Я не один из тех высокоинтеллектуальных людей, которые пишут на меня плохие рецензии. Я отношусь к другой категории — я очень просто устроенный человек. Если в тебе что-то живо, то ты должен узнать этих людей, ты должен узнать в них своих родных. Говоря о Новикове, я думал о своем деде-танкисте. Говоря о матери в гетто, я думал о своей бабушке по папиной линии, которая была в таком же гетто. Девочка, встречающая Березкина, — это моя мама, которая была в эвакуации в Сибири. Для меня это личные истории. Я не могу рассказывать о ком-то — снимая фильм, ты рассказываешь о себе. А если ты не узнал людей — ну, значит, это твоя проблема. Если хотите, для меня этот фильм и отношение к нему — это лакмусовая бумажка того, с кем я общаюсь, честное слово.

Неужели вас так задевает критика? Ведь если у вас есть ваша аудитория и плюс аудитория, на которую вы не рассчитывали, отдельные критические тексты не должны расстраивать.

Уверяю, что у всех нас — что у меня, что у излучающего уверенность в себе Никиты Михалкова — все наши уверенности держатся на очень хлипких вещах. Больно, когда тебя обвиняют в том, чего ты не делал. Когда то хорошее, что ты вложил в дело, извращается без желания понять. Все хотели какого-то манифеста, а я к этому не готов. Они хотят, чтобы я занял чью-то позицию, а позиция для них — это окоп, из которого я стреляю по чужим. Им сложновато представить, что для меня все свои, и отрицательные персонажи — они все равно свои. Это так же сложно, как сегодня в нашей жизни: свои — чужие, Болотная — неболотная...

Кстати, а вы же не ходите на митинги? И писем не подписываете.

Письмо в защиту Pussy Riot я не подписал, хотя мне предлагали. Я написал им ответ, почему я не подпишу. Письмо начиналось так: «Мы, деятели культуры, по-разному относимся к тому и сему...» Я сказал о том, что мы, деятели культуры, не можем относиться по-разному — это значит, что у нас в голове каша и мы не можем ничего требовать. Я не могу относиться к этому по-разному, я отношусь к этому сугубо отрицательно. Я готов подписать письмо с тем, чтобы их выпустили, чтобы просто не позориться.

Призывать милость к падшим?

Да, но тогда мы должны обозначить, что это падшие, и к ним призывать милость. А если мы говорим, что это герои, то мне стыдно, потому что наша страна знала героев, знала диссидентов, знала Сахарова, много чего знала. Ставить это в один ряд я не хочу. Другая история, что наше государство настолько глупо, что сделало все, чтобы они встали в один ряд, чтобы сделать это символом свободы. Теперь обвинять Мадонну с Полом Маккартни глупо, себя вините, что будет площадь Pussy Riot и станция метро Pussy Riot.

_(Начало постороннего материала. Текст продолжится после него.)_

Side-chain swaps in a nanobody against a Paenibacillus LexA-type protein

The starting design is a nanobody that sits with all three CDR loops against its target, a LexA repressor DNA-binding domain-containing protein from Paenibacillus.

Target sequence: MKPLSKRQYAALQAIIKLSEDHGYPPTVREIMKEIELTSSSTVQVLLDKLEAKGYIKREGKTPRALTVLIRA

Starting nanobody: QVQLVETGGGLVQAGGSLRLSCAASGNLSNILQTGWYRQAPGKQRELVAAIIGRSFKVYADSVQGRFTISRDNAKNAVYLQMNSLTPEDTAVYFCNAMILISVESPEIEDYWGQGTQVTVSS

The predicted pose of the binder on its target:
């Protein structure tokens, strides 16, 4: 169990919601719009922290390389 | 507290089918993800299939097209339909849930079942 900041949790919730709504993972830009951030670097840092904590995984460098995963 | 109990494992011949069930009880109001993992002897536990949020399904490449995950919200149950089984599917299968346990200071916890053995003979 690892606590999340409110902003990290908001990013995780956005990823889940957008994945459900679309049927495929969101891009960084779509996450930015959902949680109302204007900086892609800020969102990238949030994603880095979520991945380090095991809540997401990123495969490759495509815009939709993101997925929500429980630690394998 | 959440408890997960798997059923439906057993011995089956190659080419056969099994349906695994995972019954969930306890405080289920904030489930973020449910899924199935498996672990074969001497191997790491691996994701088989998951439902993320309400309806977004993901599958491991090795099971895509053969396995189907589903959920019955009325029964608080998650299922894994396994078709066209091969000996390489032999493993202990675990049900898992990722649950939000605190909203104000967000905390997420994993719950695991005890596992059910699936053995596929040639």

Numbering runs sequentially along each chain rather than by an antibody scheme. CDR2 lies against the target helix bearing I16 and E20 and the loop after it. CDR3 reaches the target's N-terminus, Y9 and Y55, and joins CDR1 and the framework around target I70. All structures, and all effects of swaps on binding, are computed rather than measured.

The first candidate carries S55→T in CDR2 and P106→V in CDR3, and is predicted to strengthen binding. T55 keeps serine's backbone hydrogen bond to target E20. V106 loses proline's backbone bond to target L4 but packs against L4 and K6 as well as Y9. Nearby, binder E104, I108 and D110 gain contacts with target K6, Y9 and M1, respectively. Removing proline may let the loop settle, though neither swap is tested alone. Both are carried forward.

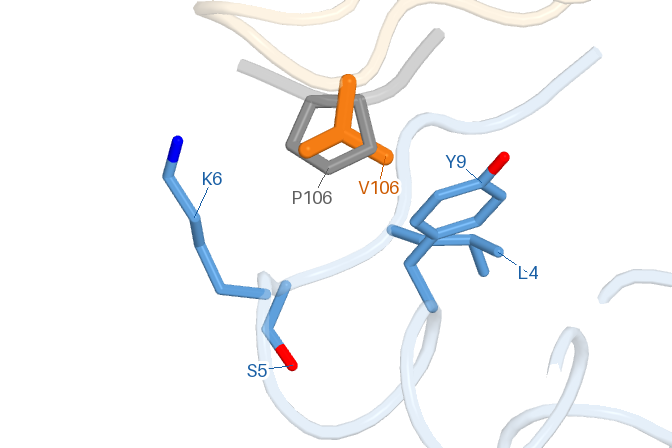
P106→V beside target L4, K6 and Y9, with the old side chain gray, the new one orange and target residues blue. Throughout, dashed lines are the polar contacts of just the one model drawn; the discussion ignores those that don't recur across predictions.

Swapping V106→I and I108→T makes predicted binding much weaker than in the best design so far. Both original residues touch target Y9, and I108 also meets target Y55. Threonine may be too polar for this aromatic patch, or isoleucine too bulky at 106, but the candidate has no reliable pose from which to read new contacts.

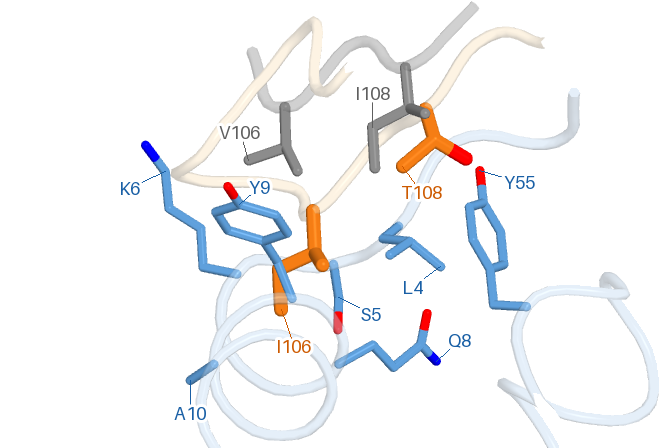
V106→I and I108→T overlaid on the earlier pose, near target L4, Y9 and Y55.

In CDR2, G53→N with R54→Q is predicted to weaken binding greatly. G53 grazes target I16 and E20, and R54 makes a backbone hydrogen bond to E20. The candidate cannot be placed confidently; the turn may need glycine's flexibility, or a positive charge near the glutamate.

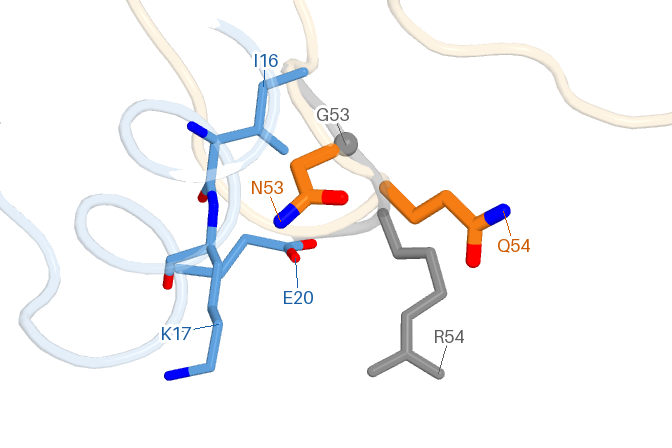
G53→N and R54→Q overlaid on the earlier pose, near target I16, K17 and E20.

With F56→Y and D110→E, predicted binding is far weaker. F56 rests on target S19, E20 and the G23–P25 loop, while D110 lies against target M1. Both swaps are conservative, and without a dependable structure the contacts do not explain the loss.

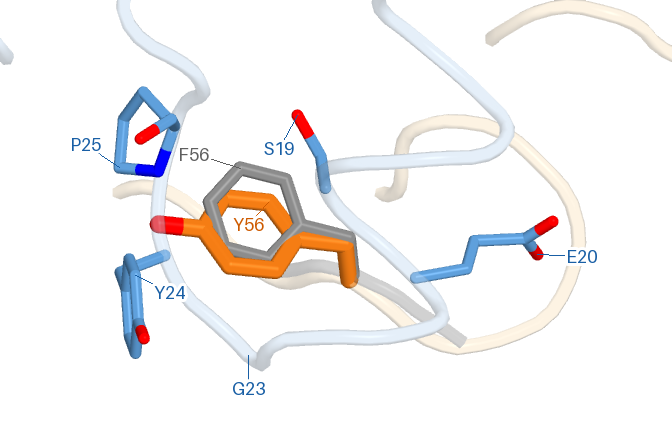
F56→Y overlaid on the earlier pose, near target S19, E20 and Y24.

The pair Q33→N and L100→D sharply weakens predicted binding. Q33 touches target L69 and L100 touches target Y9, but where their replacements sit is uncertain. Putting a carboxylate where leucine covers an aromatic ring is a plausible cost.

Но тогда я не подписал: этого нельзя допускать ни в церкви, ни в мечети, ни за Путина, ни против Путина. С точки зрения художественной это было бездарно, говорить о свободе творчества нелепо. Для меня это выходит за грань политического спора. Нельзя прийти, допустим, в БДТ, где работает подписавший письмо Басилашвили, и против Путина написать в кулису. Даже если против Путина.

Что же до первой Болотной, то я тогда снимал в Ярославле и не мог прийти. Но меня очень порадовало, что почти вся группа взяла открепительные талоны, я понял, что что-то накопилось. И если бы я был в Москве, я бы, конечно, пошел.

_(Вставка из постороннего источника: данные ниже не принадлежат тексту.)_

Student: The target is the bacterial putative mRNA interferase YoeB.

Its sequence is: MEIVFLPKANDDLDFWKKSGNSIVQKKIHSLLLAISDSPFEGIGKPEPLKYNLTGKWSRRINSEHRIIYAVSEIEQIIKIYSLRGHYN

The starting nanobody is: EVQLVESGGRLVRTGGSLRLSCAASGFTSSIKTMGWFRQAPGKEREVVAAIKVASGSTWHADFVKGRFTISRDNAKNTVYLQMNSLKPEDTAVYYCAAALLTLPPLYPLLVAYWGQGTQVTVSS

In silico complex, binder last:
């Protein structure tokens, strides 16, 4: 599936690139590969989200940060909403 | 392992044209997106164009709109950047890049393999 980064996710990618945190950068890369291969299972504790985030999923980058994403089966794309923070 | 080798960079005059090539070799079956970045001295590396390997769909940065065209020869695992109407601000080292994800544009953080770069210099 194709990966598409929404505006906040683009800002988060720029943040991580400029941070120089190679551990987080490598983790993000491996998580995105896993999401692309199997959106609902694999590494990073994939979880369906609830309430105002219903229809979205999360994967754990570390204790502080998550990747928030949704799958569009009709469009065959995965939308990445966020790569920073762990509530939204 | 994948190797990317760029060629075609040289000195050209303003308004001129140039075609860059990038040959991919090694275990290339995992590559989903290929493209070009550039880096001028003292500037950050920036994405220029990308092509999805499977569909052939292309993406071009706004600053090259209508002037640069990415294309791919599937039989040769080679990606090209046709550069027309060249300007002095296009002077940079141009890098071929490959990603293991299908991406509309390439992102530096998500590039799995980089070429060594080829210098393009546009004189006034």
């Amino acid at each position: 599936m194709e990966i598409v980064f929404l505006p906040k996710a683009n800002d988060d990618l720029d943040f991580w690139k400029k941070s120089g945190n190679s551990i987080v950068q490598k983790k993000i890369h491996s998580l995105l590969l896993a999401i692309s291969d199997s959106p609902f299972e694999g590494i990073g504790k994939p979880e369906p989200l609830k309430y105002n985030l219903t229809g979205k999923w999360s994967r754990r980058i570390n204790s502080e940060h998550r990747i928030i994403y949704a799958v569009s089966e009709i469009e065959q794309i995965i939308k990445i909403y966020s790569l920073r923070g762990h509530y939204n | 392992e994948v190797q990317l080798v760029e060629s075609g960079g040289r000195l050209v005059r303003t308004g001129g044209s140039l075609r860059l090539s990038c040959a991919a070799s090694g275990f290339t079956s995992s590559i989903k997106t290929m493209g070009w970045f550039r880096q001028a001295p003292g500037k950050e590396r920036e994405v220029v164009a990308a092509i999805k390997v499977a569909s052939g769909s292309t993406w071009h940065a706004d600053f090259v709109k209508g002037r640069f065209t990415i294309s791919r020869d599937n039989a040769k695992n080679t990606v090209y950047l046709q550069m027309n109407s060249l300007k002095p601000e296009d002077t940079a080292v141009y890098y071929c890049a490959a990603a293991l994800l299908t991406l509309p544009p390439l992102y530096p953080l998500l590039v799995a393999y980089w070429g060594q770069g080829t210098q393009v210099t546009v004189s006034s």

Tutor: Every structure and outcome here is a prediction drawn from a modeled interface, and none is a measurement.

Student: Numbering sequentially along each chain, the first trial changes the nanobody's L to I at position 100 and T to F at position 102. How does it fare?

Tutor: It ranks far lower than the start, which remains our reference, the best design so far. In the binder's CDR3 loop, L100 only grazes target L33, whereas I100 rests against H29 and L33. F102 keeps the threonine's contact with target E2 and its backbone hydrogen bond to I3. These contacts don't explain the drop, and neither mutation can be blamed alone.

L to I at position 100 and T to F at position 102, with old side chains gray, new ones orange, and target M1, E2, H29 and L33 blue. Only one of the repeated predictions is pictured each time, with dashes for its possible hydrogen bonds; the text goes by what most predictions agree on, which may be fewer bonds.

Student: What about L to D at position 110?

Судя по тому, что для вас важно — снимать хорошее кино, бороться за нравственность на телевидении, учиться серьезному разговору, развивать профессиональный стыд и так далее — вы постепеновец. Вы считаете, что так можно сделать больше, чем, например, сняв манифест?

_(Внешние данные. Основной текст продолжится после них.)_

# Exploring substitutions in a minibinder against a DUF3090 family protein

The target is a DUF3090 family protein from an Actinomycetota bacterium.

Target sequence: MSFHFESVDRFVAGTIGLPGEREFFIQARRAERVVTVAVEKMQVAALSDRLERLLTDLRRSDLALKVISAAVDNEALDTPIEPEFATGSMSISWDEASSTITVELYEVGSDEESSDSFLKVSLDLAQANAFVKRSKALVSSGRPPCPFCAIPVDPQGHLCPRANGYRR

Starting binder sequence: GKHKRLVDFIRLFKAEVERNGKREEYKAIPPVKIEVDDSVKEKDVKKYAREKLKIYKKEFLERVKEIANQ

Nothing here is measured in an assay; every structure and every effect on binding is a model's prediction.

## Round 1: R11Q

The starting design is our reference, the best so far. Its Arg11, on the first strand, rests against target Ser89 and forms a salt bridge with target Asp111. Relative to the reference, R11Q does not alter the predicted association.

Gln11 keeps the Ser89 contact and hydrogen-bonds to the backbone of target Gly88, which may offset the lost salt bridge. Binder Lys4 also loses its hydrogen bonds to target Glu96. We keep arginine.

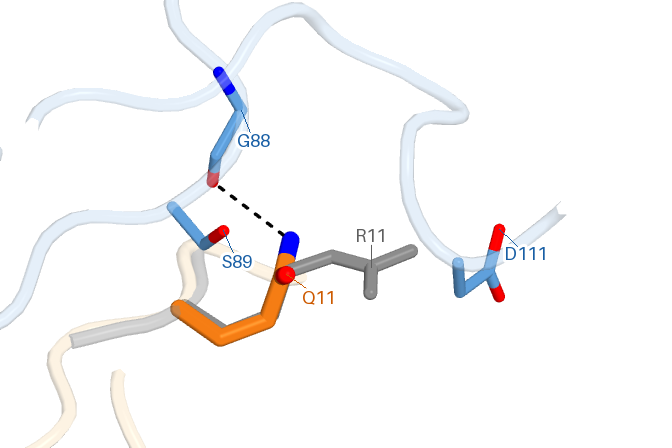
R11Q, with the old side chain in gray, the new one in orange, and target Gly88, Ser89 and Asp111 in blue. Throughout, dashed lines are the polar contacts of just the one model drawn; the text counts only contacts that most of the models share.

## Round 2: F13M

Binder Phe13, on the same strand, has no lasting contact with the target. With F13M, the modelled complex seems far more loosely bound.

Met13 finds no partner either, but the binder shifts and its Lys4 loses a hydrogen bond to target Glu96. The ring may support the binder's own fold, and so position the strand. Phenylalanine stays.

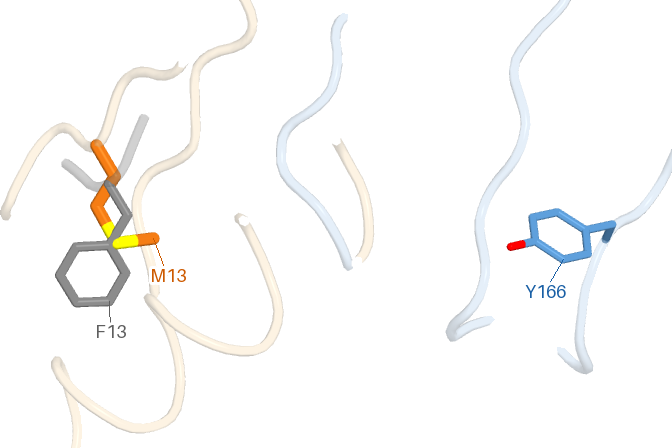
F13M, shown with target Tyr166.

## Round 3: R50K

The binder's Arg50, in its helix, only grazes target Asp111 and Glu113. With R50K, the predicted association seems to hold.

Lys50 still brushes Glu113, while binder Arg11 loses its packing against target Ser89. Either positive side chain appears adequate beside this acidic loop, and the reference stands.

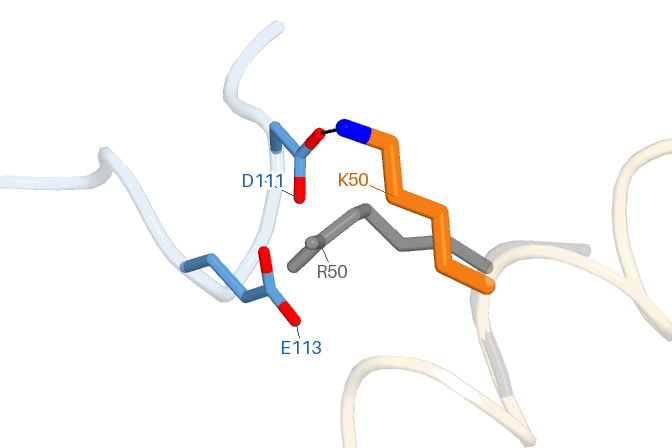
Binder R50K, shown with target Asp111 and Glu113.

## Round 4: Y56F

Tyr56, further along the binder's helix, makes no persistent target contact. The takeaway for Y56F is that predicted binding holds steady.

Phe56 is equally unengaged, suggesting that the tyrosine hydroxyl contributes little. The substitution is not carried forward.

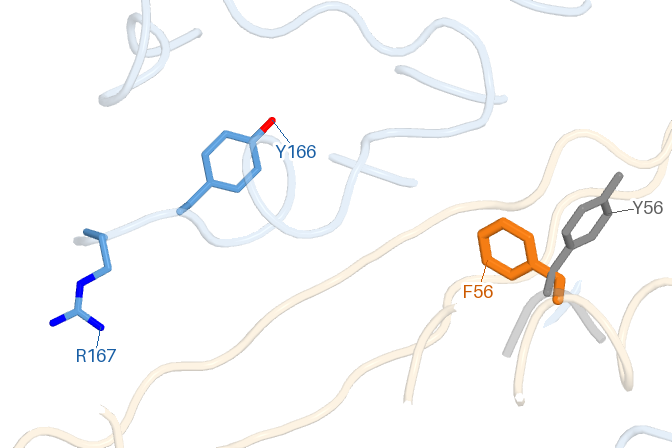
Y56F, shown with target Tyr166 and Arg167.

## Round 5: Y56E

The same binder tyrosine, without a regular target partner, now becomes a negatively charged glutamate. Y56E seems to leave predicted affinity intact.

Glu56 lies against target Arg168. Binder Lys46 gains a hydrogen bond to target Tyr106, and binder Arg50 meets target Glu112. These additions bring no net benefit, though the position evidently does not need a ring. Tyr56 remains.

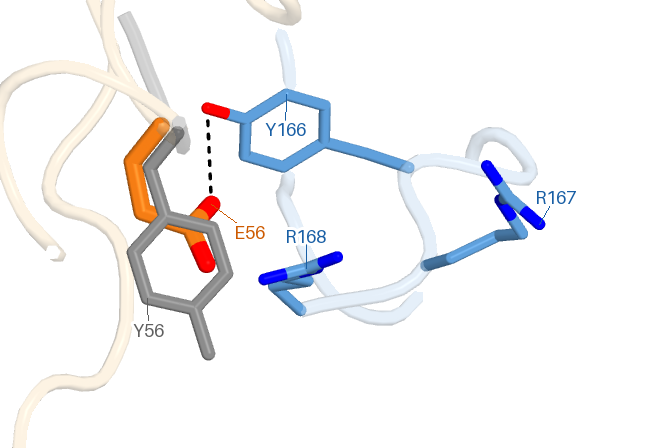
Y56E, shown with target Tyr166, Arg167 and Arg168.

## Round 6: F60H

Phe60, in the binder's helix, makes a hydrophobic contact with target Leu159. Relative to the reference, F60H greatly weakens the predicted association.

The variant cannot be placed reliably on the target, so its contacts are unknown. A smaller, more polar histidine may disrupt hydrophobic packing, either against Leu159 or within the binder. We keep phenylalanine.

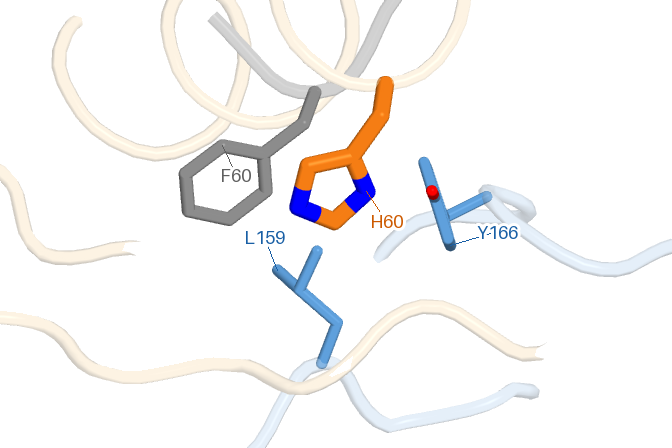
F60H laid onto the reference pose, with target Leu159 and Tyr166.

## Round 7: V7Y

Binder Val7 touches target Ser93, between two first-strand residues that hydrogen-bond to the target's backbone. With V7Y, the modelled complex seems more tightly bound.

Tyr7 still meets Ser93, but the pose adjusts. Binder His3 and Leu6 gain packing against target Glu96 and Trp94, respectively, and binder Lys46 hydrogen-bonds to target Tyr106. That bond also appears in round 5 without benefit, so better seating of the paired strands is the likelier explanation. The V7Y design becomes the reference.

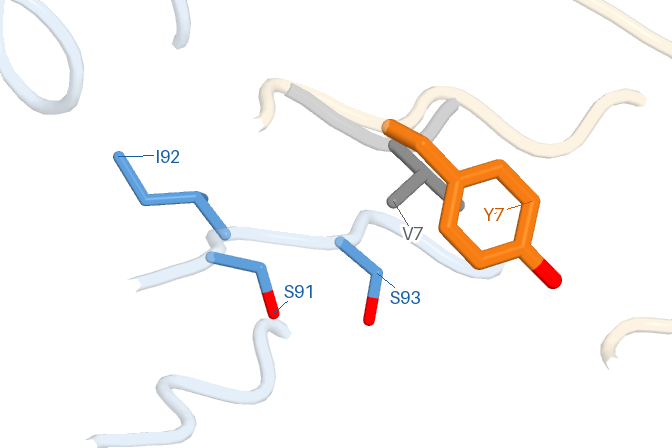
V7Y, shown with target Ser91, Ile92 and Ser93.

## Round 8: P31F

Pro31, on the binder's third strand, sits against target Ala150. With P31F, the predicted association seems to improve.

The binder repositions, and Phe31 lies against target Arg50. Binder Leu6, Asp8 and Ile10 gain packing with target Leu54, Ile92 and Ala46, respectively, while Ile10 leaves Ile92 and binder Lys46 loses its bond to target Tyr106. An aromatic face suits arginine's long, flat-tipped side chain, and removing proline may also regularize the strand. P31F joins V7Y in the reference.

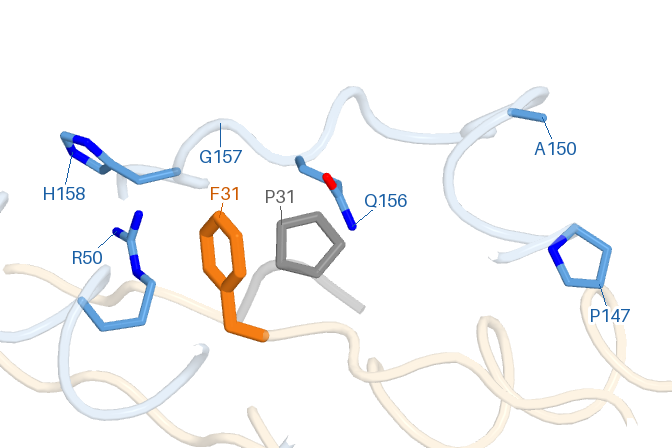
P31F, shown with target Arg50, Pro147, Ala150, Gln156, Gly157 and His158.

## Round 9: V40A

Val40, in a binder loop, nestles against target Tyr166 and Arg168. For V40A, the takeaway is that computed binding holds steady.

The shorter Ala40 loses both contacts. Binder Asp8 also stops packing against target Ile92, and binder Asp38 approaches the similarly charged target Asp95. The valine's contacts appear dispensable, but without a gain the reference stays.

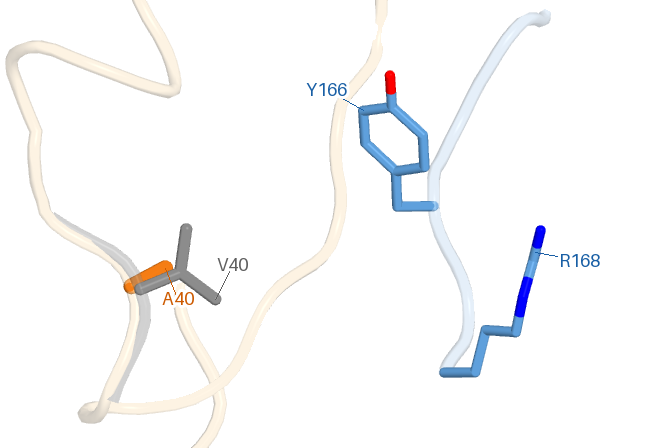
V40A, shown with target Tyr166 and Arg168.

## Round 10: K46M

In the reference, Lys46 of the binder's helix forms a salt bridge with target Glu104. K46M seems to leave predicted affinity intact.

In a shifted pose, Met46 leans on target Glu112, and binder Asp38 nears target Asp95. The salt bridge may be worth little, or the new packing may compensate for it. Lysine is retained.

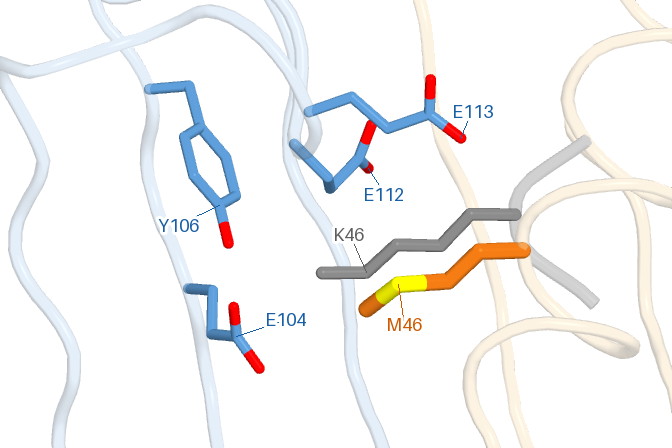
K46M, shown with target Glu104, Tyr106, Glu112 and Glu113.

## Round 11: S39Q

Я так считаю, потому что я прошел момент, когда это было разом, эйфорично и замечательно — в 1991 году. Это было ощущение эйфории, и казалось, что завтра будет по-другому. Чем это кончилось, сам знаешь. С тех пор у меня тяги к быстрым переменам нет. То, что перемены необходимы, для меня так же очевидно, как для многих, но способ осуществления — я не уверен, что он вот такой вот (щелкает пальцами).

Я следую себе — знаю, например, что с такой формулировкой письмо подпишу, а с такой — нет. Но я не могу быть приверженцем демократии вообще. Может быть, дело в том, что я недостаточно демократ.